*TASK DIRECTIONS*.
Output only the lines of the entries that follow, starting at the one with "R29K with target Asp104, Lys108 and Lys111." and running down to the one with "User: In the", both included and unchanged.

Segment Start: MATERIAL PROVIDED

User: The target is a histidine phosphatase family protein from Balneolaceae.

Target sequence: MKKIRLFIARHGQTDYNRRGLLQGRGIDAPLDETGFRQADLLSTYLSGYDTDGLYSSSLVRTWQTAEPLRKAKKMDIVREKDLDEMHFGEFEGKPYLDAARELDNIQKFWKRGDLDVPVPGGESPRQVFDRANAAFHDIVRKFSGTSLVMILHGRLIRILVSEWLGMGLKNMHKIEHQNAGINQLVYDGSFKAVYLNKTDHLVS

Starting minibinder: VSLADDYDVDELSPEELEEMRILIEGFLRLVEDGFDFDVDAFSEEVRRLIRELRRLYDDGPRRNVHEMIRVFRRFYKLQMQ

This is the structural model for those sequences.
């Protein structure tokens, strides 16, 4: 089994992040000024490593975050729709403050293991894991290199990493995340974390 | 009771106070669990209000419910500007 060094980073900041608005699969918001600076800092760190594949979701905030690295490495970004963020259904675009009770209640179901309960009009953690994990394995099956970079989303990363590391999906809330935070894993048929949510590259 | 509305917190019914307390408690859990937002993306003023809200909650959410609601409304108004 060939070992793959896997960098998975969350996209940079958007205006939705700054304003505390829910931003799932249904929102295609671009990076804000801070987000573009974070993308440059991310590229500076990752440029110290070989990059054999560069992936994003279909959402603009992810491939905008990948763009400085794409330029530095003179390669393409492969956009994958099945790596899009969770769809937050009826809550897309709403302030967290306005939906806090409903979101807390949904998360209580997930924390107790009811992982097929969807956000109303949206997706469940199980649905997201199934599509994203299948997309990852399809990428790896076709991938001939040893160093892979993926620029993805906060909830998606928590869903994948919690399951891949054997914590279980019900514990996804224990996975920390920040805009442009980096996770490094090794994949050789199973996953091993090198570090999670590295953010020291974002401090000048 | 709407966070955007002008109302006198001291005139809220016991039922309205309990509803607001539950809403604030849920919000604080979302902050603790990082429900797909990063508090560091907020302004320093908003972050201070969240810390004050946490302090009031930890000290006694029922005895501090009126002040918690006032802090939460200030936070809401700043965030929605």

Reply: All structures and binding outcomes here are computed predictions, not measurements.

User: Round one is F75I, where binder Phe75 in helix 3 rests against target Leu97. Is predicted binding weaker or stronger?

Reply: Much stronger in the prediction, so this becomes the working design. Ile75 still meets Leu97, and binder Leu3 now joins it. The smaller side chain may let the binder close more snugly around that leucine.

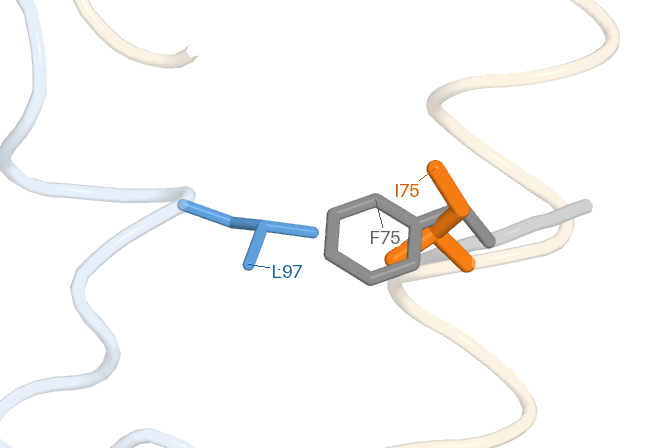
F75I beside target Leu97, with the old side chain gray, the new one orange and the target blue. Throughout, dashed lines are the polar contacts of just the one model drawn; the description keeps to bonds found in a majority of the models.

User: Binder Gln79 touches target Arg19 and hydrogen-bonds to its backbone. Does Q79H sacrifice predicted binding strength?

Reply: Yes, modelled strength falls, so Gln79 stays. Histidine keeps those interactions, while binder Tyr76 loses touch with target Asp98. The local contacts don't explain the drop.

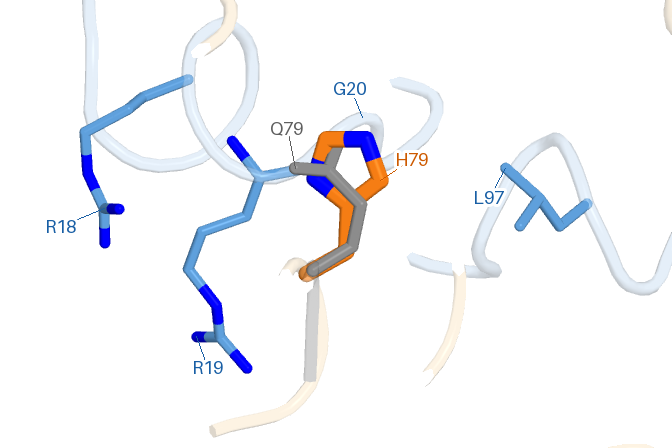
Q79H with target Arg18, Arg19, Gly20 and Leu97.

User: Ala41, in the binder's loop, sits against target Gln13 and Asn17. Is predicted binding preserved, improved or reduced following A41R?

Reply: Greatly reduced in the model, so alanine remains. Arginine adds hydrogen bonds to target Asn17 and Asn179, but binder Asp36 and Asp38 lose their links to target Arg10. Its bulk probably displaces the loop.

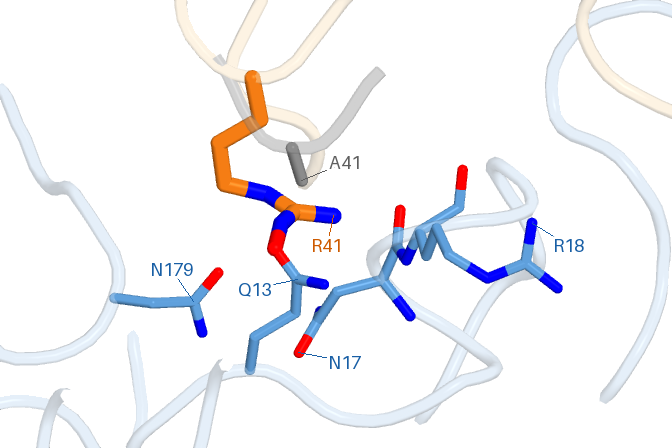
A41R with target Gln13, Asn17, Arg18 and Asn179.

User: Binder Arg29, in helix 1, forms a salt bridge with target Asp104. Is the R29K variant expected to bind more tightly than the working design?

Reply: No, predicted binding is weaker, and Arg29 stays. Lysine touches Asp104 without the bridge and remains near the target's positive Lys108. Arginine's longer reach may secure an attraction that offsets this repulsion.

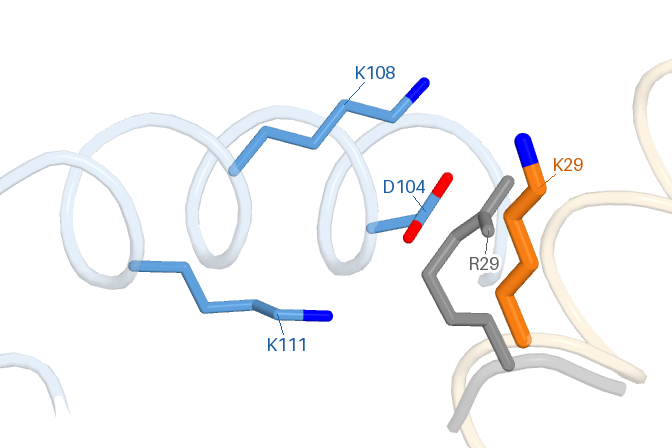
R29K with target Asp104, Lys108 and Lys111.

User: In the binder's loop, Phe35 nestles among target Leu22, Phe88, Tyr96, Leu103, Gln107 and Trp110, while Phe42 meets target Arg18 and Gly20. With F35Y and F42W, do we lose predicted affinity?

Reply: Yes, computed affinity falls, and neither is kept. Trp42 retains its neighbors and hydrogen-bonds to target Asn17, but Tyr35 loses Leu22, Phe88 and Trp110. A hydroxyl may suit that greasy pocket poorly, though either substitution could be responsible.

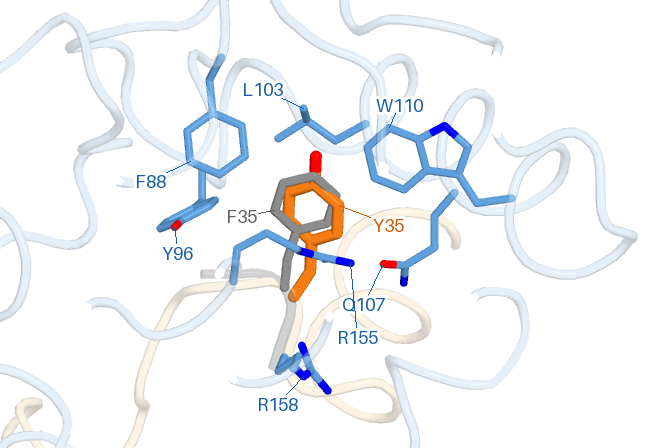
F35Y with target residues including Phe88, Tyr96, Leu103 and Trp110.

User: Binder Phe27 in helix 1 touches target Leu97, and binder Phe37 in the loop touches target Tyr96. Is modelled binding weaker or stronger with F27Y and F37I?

Segment End: MATERIAL PROVIDED

*ANSWER FOR THE TASK*.
R29K with target Asp104, Lys108 and Lys111.

User: In the binder's loop, Phe35 nestles among target Leu22, Phe88, Tyr96, Leu103, Gln107 and Trp110, while Phe42 meets target Arg18 and Gly20. With F35Y and F42W, do we lose predicted affinity?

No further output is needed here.